* To do *
Pictures are to be left out. Return exactly the lines below from the one with "L31F and Q98D beside target F16, R18 and P41." up to and including the one with "## Variant 4: positions 31 and 98".

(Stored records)
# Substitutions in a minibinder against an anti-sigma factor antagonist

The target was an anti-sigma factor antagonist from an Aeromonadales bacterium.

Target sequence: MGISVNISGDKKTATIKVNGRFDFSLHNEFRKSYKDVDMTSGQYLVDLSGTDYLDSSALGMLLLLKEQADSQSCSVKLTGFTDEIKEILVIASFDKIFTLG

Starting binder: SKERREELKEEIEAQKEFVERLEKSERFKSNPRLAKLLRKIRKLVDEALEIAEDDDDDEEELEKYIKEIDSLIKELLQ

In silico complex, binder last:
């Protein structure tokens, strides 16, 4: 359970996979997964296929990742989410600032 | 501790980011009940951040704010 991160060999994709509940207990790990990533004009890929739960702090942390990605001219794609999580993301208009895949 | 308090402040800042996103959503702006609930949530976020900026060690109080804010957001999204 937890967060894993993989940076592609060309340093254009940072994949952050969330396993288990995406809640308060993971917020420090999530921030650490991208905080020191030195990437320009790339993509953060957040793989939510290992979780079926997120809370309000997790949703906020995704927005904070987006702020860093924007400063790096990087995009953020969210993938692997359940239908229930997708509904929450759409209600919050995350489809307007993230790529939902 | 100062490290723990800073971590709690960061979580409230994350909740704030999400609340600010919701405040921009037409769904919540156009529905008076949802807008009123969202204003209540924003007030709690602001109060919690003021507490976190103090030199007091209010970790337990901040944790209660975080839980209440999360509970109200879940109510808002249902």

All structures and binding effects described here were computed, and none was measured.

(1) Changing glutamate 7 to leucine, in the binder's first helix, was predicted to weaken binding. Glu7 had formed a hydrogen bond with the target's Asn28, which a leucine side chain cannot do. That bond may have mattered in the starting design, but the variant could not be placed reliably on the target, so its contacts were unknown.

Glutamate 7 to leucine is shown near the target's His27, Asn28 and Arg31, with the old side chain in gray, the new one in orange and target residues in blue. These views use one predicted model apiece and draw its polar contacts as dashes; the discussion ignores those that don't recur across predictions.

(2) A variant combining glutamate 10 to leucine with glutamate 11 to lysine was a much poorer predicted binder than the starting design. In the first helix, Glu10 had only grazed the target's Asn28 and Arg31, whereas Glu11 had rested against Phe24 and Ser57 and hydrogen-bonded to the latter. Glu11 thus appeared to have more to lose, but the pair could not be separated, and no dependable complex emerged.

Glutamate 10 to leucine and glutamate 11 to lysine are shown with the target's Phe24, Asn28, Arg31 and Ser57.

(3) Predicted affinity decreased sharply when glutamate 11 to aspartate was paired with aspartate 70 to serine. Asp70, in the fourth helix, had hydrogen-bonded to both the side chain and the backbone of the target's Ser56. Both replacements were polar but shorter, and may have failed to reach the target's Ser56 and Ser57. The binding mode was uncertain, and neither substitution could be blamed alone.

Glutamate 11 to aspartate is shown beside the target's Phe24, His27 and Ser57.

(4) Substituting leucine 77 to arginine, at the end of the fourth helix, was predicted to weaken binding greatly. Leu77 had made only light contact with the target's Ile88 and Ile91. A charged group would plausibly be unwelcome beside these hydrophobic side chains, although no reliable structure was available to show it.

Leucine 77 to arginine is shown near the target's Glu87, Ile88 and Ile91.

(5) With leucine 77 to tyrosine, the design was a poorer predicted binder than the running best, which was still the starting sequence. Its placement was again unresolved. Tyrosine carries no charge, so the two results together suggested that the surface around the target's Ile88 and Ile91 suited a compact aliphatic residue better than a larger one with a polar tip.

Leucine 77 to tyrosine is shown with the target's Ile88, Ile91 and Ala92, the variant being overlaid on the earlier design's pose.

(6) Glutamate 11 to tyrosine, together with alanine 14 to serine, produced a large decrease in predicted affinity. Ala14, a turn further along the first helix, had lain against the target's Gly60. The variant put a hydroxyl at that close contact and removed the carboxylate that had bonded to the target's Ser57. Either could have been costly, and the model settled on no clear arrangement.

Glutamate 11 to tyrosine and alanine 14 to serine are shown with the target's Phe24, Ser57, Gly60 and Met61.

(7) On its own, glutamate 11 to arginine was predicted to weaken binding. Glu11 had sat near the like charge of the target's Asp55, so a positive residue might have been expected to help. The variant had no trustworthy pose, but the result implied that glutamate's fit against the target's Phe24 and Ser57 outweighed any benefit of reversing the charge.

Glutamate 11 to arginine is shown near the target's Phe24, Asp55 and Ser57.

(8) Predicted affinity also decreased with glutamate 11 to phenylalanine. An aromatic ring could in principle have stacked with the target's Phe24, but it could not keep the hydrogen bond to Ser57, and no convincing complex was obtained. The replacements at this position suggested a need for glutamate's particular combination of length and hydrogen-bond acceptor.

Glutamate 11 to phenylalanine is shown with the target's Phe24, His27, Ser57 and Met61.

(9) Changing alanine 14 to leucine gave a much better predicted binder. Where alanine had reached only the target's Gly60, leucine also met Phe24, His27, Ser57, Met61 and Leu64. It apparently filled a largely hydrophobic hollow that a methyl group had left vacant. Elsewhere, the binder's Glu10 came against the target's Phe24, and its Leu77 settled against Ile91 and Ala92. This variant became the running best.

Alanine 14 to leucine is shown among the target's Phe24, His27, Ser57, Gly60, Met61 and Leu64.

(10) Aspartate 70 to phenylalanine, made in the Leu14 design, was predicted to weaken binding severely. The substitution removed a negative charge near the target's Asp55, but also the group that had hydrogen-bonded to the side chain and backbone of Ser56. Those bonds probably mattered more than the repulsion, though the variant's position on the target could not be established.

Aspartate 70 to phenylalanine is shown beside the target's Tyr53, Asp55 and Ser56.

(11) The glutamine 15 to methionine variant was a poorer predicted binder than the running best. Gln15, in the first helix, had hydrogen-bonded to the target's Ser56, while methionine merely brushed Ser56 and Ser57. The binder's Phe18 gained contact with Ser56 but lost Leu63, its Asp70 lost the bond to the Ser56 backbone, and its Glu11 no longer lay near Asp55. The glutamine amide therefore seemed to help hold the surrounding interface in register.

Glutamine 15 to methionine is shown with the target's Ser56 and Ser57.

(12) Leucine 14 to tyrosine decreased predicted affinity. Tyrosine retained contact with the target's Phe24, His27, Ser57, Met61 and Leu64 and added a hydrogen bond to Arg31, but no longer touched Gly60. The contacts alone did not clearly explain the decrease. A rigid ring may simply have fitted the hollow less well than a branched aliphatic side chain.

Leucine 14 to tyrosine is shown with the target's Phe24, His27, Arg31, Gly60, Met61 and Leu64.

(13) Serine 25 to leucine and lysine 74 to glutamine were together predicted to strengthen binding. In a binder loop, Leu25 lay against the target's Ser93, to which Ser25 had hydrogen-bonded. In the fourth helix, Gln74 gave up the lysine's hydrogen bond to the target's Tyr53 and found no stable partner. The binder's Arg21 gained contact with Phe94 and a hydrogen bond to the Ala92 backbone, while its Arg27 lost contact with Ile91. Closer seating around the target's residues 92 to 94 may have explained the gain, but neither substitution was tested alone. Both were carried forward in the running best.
* * *
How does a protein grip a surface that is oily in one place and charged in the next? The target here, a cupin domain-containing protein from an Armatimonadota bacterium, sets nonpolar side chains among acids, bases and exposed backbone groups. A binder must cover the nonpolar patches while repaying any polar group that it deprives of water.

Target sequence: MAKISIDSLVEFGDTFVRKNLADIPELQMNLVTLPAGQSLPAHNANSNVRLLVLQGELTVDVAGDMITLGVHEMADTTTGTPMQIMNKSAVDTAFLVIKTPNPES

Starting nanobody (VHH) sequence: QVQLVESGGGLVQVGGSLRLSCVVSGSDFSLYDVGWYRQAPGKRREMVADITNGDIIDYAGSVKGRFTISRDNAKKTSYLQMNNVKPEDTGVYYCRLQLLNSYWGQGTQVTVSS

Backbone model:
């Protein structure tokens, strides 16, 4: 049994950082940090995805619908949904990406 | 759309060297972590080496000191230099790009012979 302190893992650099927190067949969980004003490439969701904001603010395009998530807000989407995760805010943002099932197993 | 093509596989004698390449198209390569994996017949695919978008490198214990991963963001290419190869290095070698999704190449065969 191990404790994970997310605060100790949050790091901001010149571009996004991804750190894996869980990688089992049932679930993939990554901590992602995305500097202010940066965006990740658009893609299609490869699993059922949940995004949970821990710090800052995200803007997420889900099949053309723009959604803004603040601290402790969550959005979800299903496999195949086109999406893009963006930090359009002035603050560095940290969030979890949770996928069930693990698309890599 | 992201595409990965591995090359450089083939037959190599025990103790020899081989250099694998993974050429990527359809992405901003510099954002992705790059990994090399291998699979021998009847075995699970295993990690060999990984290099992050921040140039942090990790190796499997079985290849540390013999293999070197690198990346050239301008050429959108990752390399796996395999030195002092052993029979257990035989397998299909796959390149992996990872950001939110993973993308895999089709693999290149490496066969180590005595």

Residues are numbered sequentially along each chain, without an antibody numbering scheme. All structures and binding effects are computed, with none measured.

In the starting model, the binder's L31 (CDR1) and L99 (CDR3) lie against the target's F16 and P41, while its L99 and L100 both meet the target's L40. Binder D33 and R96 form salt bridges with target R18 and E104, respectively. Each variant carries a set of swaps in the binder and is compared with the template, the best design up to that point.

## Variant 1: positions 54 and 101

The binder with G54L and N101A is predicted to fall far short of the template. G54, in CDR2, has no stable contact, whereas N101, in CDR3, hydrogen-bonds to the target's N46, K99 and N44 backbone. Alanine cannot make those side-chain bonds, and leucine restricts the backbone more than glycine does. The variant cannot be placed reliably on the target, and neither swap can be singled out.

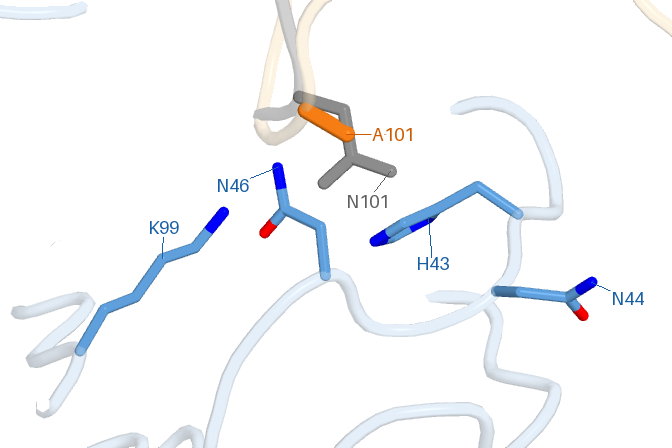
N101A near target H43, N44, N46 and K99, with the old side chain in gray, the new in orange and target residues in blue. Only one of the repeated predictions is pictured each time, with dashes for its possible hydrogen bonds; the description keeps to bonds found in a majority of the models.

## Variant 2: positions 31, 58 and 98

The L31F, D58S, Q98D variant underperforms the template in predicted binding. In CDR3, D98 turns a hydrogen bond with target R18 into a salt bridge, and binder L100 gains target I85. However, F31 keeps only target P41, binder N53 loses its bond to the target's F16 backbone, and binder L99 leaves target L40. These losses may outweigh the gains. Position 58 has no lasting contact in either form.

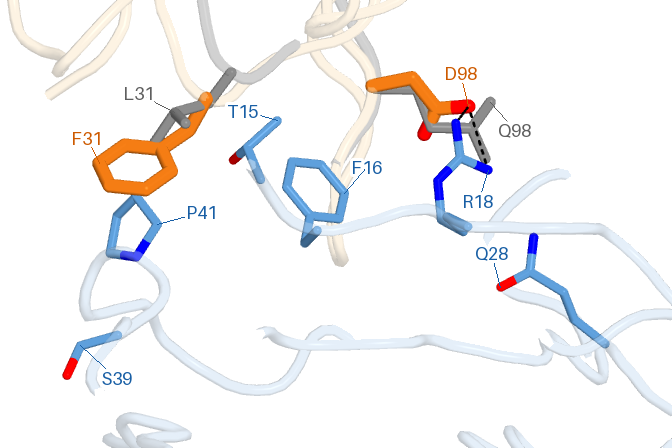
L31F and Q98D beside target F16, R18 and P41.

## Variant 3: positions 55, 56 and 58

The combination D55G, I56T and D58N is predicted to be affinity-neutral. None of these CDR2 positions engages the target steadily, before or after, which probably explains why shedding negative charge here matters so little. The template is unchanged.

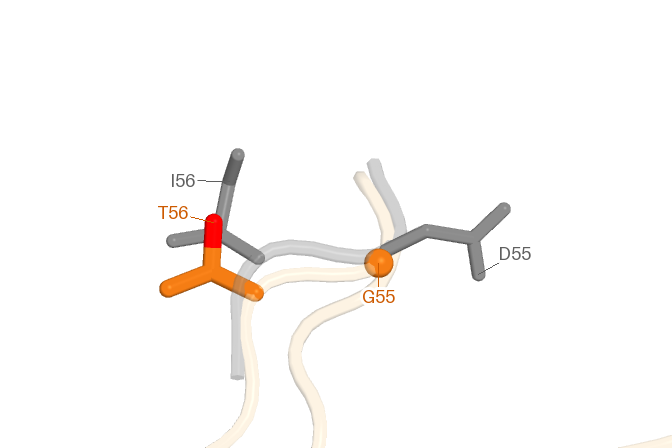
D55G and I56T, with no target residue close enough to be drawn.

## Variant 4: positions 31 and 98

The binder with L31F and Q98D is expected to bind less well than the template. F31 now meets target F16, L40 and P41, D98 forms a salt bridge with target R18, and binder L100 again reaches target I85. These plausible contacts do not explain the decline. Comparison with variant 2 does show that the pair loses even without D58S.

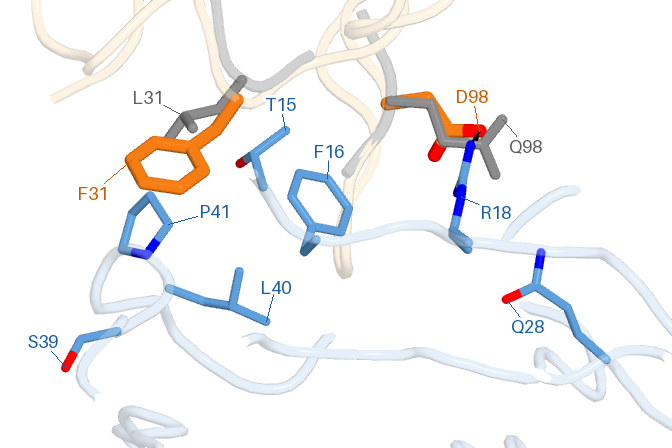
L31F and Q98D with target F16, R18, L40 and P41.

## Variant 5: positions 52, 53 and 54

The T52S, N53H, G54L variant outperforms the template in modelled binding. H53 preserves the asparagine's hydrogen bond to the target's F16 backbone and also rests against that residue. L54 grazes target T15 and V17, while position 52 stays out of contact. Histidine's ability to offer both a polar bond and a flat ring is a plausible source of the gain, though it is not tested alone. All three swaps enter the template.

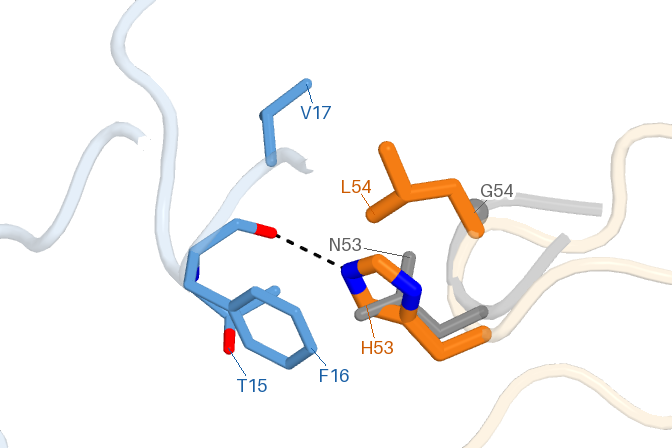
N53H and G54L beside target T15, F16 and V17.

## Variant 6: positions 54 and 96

* Exercise output *
L31F and Q98D beside target F16, R18 and P41.

## Variant 3: positions 55, 56 and 58

The combination D55G, I56T and D58N is predicted to be affinity-neutral. None of these CDR2 positions engages the target steadily, before or after, which probably explains why shedding negative charge here matters so little. The template is unchanged.

D55G and I56T, with no target residue close enough to be drawn.

## Variant 4: positions 31 and 98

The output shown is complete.